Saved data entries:
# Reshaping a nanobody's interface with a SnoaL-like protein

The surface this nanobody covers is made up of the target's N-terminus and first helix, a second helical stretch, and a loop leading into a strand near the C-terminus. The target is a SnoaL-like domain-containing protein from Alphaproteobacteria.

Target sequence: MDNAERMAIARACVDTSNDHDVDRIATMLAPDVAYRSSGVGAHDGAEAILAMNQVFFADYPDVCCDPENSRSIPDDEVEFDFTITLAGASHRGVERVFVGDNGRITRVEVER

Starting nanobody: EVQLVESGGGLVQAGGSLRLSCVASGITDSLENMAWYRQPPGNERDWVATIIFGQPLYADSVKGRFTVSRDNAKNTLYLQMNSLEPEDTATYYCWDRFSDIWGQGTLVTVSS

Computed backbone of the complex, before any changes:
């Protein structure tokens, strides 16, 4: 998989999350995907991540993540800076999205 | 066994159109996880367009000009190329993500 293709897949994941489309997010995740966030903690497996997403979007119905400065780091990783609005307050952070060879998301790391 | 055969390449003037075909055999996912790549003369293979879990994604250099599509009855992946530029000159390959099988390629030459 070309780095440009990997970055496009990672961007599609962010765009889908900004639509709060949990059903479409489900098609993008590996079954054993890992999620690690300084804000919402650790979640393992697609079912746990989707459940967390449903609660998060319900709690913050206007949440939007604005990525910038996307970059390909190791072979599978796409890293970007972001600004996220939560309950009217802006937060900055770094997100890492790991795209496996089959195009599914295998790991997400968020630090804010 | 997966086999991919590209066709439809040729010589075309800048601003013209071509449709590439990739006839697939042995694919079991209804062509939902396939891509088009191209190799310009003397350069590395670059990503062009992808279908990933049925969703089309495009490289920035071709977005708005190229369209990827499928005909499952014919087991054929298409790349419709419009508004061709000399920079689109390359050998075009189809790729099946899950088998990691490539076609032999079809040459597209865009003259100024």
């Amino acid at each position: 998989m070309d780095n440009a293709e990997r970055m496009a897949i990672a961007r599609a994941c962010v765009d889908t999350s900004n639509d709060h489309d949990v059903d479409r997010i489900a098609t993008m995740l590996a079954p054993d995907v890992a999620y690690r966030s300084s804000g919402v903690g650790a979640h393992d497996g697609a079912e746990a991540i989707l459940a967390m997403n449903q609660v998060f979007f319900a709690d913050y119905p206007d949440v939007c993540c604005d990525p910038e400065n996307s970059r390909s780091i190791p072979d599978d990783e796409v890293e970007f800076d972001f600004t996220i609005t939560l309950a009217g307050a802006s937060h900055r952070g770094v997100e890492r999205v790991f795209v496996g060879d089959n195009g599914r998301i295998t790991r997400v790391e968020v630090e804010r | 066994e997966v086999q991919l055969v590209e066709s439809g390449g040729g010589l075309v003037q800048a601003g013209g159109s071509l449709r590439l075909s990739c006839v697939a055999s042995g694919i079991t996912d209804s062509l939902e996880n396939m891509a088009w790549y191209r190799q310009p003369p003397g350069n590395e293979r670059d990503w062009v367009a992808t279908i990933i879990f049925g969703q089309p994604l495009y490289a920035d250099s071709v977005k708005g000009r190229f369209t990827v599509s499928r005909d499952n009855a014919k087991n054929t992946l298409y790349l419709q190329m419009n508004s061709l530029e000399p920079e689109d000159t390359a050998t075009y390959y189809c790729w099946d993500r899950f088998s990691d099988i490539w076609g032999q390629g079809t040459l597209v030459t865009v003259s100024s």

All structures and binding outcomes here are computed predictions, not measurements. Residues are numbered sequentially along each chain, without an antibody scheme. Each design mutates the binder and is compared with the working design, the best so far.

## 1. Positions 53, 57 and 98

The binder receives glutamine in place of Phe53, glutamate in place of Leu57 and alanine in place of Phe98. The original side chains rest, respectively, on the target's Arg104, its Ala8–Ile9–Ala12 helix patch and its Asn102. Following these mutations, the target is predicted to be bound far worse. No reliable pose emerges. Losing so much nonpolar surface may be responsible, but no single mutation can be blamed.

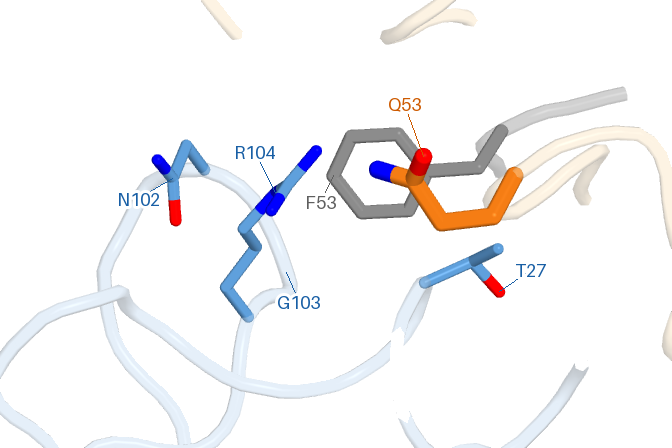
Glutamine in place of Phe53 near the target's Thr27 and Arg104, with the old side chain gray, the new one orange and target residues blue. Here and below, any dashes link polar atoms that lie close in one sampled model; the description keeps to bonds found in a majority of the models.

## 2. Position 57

PROBLEM DETAILS >> Scan the entries above for the string "SnoaL", and copy every line where it turns up.

OUTPUT OF THE EXERCISE >>
# Reshaping a nanobody's interface with a SnoaL-like protein
The surface this nanobody covers is made up of the target's N-terminus and first helix, a second helical stretch, and a loop leading into a strand near the C-terminus. The target is a SnoaL-like domain-containing protein from Alphaproteobacteria.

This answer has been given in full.